Work task: Search the data for the word "does" and copy every line that contains it.

___

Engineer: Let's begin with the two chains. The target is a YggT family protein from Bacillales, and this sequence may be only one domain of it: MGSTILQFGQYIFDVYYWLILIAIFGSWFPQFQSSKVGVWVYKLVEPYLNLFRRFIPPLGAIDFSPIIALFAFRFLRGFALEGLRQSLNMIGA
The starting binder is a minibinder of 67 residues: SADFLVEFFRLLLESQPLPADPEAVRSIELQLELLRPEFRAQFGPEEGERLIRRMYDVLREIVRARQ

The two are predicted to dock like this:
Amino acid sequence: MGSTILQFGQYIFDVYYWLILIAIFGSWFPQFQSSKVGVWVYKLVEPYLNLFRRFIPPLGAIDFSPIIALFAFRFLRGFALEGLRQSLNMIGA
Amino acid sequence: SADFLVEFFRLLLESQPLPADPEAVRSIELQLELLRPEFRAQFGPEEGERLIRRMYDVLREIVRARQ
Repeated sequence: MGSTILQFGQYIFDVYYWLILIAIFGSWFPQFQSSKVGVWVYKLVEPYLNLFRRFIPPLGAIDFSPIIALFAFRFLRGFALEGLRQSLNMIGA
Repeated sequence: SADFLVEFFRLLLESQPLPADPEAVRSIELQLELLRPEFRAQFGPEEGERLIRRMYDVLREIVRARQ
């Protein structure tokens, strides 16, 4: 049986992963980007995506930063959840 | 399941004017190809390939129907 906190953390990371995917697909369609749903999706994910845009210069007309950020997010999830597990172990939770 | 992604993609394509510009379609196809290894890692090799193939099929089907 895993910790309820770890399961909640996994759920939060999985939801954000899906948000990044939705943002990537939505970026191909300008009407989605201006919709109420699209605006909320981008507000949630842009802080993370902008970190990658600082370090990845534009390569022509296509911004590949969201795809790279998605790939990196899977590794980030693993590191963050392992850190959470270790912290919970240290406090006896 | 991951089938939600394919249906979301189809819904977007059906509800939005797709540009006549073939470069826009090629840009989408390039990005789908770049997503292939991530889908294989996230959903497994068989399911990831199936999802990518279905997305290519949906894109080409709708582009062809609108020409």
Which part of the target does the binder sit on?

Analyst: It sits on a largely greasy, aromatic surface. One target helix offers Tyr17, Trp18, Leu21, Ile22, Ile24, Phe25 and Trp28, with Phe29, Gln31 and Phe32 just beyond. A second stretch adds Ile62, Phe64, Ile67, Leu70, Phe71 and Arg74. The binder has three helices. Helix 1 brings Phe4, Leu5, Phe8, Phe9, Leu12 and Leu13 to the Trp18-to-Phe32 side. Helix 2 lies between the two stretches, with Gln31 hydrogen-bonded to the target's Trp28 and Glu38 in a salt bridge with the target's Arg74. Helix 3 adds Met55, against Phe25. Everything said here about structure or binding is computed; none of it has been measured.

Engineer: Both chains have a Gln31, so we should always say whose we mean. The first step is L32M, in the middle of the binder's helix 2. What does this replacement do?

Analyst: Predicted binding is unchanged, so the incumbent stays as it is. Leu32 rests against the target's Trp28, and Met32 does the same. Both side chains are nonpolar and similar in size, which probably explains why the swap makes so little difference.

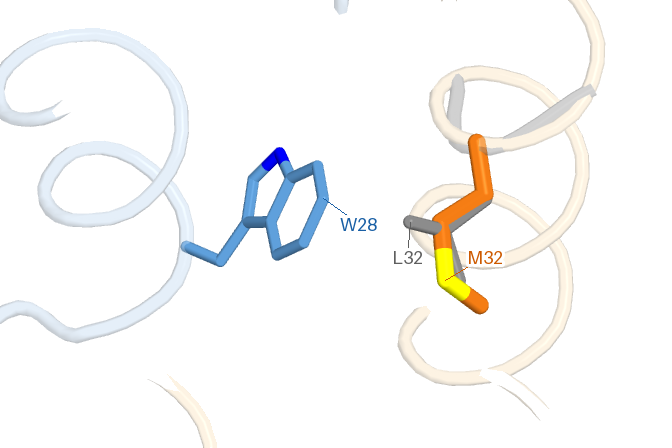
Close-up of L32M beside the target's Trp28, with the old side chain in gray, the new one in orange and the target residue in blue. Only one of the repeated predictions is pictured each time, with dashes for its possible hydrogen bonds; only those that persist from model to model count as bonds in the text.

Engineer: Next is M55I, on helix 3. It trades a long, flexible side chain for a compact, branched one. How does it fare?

___

Answer space:
Which part of the target does the binder sit on?
Engineer: Both chains have a Gln31, so we should always say whose we mean. The first step is L32M, in the middle of the binder's helix 2. What does this replacement do?
Analyst: Predicted binding is unchanged, so the incumbent stays as it is. Leu32 rests against the target's Trp28, and Met32 does the same. Both side chains are nonpolar and similar in size, which probably explains why the swap makes so little difference.
Engineer: Next is M55I, on helix 3. It trades a long, flexible side chain for a compact, branched one. How does it fare?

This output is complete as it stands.